We report that increasing the H3O+ concentration when lowering the pH reduces the intrinsic ionic conduction through phospholipid bilayers (Fig 1A), which is counter to what might be expected from increasing the H3O+ concentration. We attribute the conduction decrease to a decrease of the molecular area per lipid. These effects are seen at H3O+ concentrations in the range nM to μM despite these being very low concentrations compared to that of a typical bathing electrolyte solution of 135mM. The reason for the potency of the H3O+ ion is the high electric field gradients generated by the small size of the ion. These high field gradients make it a significant factor in determining the integrity of lipid bilayers. To describe these effects we use the critical packing parameter (CPP) = v/(a0l) (Israelachvili, Marcelja & Horn, 1980). Here v is the molecular volume, a0 is the molecular area at the oil/water interface and l is the length of the hydrocarbon chain wthin the assembled organisation. For planar geometries CPP = 1. For micellar geometries CPP=1/3. We present a model in which the pH dependent reduction in molecular area reduces a0 favouring a slight increase in CPP causing membrane lipids to migrate from highly curved defects (toroidal pores) already present in the membrane (Fig 1B), reducing the pore diameter. To support this model, we provide evidence of the effects of the hydronium ion on lipid geometry using neutron reflectometry (Fig 1C). In addition these geometrical constraints are likley to influence the lipid composition of membranes in organisms that have evolved in environments of widely differing pH. Those that evolve in highly acidic volcanic vents are predicted to possess shorter chain lipids than those that evolved in highly alkaline salt lakes, explaining these observed differences in nature (de Rosa et al., 1983: Mykytczuk et al., 2010).
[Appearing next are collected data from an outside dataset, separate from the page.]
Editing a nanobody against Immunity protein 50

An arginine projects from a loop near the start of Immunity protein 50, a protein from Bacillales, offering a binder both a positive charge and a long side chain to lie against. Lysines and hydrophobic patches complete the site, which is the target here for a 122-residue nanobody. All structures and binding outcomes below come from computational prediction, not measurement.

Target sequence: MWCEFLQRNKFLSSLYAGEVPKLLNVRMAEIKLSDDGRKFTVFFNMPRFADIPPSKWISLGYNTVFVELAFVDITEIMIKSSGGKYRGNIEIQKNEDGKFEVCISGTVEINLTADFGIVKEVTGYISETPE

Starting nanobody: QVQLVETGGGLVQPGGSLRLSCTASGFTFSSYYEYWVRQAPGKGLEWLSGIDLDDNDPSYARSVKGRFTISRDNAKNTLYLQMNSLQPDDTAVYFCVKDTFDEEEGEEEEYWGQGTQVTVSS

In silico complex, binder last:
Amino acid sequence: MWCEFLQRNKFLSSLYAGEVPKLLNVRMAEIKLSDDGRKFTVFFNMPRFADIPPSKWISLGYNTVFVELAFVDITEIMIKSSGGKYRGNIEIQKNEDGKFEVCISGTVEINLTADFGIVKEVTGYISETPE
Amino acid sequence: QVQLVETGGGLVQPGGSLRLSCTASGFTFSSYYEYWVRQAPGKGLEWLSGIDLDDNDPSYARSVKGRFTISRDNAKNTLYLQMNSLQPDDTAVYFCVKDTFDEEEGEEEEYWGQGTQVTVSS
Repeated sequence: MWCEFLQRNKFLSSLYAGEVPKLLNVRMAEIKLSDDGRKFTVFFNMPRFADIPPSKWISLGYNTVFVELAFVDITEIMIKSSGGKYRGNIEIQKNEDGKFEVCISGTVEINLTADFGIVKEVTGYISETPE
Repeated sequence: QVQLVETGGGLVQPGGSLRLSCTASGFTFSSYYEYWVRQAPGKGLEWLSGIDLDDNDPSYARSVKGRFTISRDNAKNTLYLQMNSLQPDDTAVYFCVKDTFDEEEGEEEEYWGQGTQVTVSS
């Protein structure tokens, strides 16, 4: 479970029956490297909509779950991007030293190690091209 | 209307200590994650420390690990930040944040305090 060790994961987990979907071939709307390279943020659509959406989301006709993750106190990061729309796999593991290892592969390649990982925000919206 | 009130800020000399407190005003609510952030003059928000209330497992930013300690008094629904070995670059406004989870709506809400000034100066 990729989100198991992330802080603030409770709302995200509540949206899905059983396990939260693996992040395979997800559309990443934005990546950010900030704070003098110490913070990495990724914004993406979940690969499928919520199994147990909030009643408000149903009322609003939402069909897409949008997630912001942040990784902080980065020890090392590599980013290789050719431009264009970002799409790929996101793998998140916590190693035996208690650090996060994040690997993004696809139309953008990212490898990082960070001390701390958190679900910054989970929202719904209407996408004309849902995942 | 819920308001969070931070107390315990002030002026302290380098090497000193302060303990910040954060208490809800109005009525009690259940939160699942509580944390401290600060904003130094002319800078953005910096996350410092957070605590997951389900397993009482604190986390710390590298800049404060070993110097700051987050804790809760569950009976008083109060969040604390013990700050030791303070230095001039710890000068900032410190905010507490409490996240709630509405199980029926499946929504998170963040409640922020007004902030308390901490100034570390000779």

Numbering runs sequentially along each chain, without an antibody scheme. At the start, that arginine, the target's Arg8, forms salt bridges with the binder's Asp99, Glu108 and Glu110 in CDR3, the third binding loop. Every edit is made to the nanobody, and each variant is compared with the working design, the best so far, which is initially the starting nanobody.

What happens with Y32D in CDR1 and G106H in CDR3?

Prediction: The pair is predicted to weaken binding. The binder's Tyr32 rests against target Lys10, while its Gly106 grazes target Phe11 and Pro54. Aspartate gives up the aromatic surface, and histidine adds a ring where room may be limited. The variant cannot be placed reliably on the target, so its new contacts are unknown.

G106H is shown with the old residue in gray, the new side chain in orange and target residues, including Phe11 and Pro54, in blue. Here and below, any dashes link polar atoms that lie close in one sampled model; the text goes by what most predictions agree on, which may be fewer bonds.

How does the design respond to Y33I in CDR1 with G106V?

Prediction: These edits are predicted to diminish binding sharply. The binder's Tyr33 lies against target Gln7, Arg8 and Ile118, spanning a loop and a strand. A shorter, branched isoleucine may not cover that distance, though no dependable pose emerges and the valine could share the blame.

The impact of the H3O+ ion concentration on the hydrogen bonding within the polar groups of lipid membranes provides an explanation for the actions of some non-pore forming antimicrobial peptides on lipid bilayers.
de Rosa M, Gambacorta A, Nicolaus, Grant W.D. (1983) Microbiology 129: 2333-2337.
Israelachvili JN, Marcelja S, Horn RG. (1980) Q Rev Biophys 13: 121-200.
Mykytczuk NCS, Trevors JT, Ferroni GD, Leduc LG. (2010) Extremophiles 14: 427-441.